- **Task brief**: Needed from the data below: every line from the one with "Mutating a nanobody" up to and including the one with "Predicted complex (target, then", repeated exactly and with nothing else.

Items from a dataset:
== Segment start ==
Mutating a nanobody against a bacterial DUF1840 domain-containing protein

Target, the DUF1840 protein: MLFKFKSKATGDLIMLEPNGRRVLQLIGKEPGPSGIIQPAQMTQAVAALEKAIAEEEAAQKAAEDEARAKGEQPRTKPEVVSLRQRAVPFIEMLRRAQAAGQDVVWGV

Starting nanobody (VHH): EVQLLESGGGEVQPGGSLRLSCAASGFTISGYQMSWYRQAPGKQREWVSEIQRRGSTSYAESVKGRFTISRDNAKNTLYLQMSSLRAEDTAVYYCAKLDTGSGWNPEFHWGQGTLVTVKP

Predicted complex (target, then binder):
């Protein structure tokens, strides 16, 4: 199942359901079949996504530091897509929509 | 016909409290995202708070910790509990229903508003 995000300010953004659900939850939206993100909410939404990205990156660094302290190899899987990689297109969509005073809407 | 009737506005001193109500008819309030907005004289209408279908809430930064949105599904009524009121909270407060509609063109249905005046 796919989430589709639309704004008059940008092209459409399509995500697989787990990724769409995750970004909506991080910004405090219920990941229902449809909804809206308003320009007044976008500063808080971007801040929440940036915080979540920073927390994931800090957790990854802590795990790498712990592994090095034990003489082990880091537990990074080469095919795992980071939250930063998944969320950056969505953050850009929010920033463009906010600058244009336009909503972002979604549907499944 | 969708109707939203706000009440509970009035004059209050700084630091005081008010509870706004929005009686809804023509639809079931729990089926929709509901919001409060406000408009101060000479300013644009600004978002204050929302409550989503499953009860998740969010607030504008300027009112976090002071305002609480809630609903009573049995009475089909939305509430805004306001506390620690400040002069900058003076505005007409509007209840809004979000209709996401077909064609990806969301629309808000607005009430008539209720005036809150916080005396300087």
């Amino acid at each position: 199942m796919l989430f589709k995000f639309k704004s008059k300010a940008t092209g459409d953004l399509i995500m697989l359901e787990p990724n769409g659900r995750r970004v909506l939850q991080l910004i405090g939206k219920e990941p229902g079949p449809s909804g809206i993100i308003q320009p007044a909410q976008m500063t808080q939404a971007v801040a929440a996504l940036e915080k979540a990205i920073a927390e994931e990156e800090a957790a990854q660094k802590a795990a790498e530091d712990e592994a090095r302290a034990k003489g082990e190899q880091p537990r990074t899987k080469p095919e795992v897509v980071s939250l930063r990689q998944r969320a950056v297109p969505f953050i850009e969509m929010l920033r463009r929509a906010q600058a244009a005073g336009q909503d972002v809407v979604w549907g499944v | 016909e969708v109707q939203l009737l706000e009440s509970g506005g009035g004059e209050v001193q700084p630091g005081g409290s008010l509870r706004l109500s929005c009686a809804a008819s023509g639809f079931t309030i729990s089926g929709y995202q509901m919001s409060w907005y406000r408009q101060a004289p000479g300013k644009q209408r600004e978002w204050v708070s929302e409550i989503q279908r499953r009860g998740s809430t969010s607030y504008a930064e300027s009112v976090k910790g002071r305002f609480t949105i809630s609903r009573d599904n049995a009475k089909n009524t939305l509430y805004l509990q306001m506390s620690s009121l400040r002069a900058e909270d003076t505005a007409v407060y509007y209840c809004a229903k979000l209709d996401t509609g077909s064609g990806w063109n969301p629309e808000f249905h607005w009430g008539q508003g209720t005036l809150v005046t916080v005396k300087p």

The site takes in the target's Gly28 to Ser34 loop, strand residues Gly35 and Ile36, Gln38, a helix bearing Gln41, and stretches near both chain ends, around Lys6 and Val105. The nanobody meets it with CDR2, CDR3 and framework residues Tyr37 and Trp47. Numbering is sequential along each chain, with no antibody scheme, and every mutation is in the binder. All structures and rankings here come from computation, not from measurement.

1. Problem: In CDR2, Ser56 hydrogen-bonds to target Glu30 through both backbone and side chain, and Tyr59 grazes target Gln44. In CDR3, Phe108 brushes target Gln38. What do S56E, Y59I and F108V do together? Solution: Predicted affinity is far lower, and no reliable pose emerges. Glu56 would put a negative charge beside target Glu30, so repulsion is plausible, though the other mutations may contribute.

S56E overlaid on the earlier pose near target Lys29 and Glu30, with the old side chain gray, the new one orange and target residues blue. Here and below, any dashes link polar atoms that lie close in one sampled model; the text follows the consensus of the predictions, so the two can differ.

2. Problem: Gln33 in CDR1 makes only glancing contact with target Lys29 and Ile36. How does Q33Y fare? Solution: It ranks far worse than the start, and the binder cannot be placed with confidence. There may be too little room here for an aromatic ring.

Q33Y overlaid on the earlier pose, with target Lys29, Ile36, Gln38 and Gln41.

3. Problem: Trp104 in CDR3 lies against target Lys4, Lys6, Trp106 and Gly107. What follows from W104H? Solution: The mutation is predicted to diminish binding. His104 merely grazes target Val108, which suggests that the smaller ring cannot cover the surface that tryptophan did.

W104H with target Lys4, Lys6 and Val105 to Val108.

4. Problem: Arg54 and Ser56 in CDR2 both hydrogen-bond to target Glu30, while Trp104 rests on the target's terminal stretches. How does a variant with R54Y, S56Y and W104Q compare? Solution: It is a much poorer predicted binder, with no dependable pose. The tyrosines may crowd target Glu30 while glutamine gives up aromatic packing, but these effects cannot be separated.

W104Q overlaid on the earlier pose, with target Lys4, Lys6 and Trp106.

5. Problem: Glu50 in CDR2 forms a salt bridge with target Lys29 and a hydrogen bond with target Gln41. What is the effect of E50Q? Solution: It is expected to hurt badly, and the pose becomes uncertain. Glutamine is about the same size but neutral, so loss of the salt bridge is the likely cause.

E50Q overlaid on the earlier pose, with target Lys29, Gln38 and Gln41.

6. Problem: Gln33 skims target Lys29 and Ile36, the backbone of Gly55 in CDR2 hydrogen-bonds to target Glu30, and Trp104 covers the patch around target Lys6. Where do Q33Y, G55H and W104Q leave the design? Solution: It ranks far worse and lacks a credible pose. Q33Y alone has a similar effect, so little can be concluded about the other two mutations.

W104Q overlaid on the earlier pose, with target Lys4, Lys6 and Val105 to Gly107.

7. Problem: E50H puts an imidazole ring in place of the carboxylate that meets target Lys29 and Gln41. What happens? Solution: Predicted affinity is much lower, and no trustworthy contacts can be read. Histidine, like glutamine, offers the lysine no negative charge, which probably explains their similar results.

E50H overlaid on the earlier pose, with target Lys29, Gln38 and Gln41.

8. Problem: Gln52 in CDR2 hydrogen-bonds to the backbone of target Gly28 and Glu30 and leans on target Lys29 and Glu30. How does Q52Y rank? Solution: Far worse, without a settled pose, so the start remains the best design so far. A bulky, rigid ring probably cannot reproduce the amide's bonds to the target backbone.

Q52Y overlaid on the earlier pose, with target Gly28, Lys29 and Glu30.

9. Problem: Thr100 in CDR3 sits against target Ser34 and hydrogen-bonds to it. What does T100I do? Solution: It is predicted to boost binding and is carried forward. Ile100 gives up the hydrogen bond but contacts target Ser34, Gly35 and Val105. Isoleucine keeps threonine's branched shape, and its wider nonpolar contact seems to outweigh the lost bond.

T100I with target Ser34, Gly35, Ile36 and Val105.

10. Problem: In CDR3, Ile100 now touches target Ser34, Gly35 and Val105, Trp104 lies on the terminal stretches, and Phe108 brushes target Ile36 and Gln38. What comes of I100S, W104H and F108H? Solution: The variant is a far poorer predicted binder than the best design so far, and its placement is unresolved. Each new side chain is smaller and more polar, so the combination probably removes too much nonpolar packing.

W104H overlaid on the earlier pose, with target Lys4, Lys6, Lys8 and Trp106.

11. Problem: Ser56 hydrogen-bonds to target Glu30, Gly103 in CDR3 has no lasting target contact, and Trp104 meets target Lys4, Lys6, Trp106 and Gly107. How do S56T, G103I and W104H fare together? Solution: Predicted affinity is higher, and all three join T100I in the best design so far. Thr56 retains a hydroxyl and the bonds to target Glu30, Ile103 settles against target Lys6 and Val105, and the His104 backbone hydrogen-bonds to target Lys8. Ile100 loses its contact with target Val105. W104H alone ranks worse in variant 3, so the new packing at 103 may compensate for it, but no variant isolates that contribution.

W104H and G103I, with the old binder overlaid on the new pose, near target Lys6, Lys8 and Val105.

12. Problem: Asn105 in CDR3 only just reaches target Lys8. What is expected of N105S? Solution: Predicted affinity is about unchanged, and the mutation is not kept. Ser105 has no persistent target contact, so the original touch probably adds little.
== Segment end ==
== Segment start ==
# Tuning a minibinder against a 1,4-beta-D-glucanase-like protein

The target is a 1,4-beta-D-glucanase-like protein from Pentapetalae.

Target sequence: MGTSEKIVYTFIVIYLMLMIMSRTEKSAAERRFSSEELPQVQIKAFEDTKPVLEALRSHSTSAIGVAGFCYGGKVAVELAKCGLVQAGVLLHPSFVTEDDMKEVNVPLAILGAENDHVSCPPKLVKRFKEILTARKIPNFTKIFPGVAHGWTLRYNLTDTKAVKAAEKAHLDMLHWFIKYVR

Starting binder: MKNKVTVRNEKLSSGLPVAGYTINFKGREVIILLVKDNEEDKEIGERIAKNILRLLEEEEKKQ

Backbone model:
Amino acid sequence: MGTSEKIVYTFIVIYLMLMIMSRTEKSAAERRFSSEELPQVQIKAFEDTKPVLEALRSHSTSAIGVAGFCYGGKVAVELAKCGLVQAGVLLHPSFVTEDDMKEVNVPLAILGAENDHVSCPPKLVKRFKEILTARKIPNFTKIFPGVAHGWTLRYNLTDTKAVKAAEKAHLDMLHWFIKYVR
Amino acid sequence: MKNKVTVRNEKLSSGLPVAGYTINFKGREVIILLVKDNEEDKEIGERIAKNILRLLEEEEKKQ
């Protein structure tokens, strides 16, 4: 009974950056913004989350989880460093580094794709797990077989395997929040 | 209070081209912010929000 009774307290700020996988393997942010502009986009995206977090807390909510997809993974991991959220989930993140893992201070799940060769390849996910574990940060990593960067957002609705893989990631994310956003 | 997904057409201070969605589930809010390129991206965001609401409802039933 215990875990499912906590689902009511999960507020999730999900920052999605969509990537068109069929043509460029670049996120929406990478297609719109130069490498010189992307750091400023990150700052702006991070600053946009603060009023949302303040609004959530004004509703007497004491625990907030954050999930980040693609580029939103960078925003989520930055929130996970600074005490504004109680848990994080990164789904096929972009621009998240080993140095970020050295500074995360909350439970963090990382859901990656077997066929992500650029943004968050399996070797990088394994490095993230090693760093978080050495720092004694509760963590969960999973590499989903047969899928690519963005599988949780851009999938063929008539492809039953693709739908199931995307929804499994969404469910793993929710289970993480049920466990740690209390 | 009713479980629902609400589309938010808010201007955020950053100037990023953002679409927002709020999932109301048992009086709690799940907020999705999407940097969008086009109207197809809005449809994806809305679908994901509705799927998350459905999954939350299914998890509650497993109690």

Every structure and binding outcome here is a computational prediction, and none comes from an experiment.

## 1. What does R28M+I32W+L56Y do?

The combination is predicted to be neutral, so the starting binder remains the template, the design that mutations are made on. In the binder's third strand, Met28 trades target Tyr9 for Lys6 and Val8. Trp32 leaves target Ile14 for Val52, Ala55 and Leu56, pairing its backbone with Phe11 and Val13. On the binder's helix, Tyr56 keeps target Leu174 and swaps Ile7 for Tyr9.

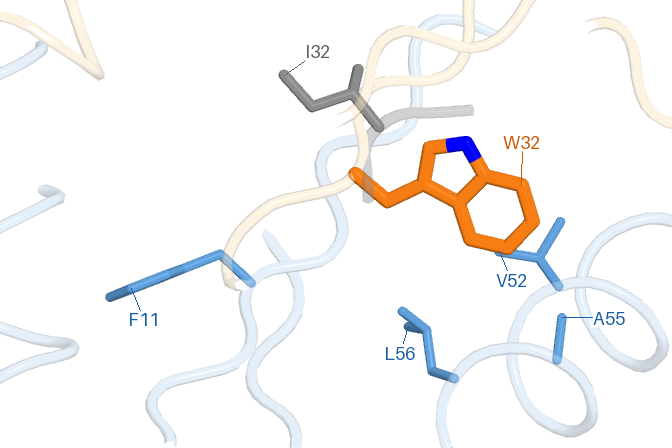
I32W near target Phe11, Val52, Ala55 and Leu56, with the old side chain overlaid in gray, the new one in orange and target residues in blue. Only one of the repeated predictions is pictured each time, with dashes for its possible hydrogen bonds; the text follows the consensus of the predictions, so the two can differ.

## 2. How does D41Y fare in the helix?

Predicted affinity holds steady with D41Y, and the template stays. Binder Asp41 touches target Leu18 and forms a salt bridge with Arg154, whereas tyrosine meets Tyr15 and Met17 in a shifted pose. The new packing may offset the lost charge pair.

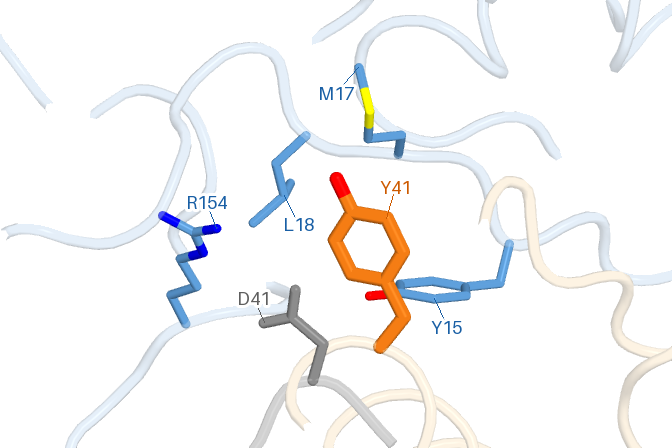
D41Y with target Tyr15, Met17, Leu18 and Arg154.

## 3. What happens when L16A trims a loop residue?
== Segment end ==
== Segment start ==
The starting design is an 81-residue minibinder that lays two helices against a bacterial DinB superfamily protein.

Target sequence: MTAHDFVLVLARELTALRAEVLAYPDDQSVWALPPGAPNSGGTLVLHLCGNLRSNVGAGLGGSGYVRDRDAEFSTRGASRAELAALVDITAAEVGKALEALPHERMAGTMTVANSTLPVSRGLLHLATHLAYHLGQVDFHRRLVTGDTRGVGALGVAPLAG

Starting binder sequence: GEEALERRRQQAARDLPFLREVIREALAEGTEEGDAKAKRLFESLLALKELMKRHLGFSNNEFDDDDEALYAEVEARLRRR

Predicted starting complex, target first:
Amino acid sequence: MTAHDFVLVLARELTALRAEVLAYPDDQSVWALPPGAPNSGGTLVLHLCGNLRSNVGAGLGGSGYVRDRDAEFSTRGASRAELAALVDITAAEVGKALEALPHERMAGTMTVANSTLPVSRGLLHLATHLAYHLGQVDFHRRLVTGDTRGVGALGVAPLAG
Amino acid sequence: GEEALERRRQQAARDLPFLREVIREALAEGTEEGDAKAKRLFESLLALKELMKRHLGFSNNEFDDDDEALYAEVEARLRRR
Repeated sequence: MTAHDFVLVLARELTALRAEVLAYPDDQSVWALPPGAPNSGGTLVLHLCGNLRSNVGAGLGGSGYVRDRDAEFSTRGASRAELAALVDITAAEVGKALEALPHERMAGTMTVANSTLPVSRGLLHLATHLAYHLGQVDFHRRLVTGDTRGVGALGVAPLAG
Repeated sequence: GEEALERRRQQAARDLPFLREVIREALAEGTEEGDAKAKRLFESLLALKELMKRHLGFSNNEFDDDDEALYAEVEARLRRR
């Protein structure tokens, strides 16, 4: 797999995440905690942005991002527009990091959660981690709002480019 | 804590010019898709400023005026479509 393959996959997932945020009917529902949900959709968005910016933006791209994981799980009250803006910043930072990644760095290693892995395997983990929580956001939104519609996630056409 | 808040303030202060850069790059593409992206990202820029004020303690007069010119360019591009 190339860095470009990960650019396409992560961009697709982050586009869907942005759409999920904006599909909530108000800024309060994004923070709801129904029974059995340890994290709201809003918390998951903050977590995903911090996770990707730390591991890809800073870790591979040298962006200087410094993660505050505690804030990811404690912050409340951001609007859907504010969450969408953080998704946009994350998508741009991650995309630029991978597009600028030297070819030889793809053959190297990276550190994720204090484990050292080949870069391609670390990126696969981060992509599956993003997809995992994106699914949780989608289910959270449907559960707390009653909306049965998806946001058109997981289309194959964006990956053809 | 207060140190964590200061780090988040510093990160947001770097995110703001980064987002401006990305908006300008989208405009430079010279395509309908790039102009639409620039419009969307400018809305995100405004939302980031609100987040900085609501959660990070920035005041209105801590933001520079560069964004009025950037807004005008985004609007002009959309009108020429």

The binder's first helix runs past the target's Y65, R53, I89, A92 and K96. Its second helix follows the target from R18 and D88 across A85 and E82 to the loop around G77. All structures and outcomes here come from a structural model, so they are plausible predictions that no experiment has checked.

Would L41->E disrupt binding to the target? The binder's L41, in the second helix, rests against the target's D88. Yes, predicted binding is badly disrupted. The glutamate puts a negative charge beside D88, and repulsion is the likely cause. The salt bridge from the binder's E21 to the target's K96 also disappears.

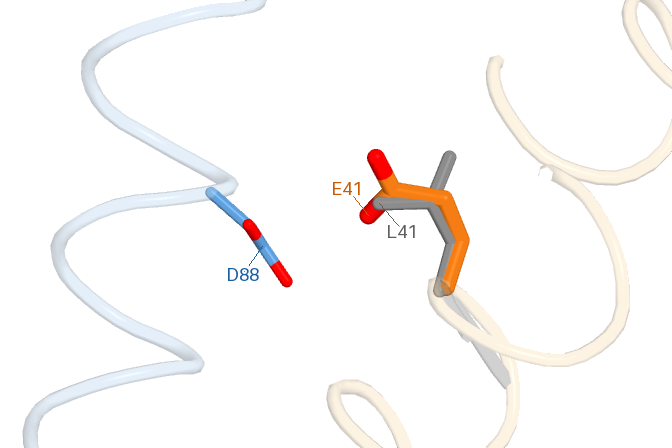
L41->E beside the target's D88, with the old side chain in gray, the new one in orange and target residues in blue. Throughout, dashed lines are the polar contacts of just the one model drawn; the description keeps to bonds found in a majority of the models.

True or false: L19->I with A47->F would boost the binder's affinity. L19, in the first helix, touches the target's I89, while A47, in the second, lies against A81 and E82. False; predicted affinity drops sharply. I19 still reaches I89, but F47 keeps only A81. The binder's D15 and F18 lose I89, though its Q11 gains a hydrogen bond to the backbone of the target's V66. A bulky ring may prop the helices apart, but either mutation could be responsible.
== Segment end ==
- **Solution for this exercise**:
Mutating a nanobody against a bacterial DUF1840 domain-containing protein

Target, the DUF1840 protein: MLFKFKSKATGDLIMLEPNGRRVLQLIGKEPGPSGIIQPAQMTQAVAALEKAIAEEEAAQKAAEDEARAKGEQPRTKPEVVSLRQRAVPFIEMLRRAQAAGQDVVWGV

Starting nanobody (VHH): EVQLLESGGGEVQPGGSLRLSCAASGFTISGYQMSWYRQAPGKQREWVSEIQRRGSTSYAESVKGRFTISRDNAKNTLYLQMSSLRAEDTAVYYCAKLDTGSGWNPEFHWGQGTLVTVKP

Predicted complex (target, then binder):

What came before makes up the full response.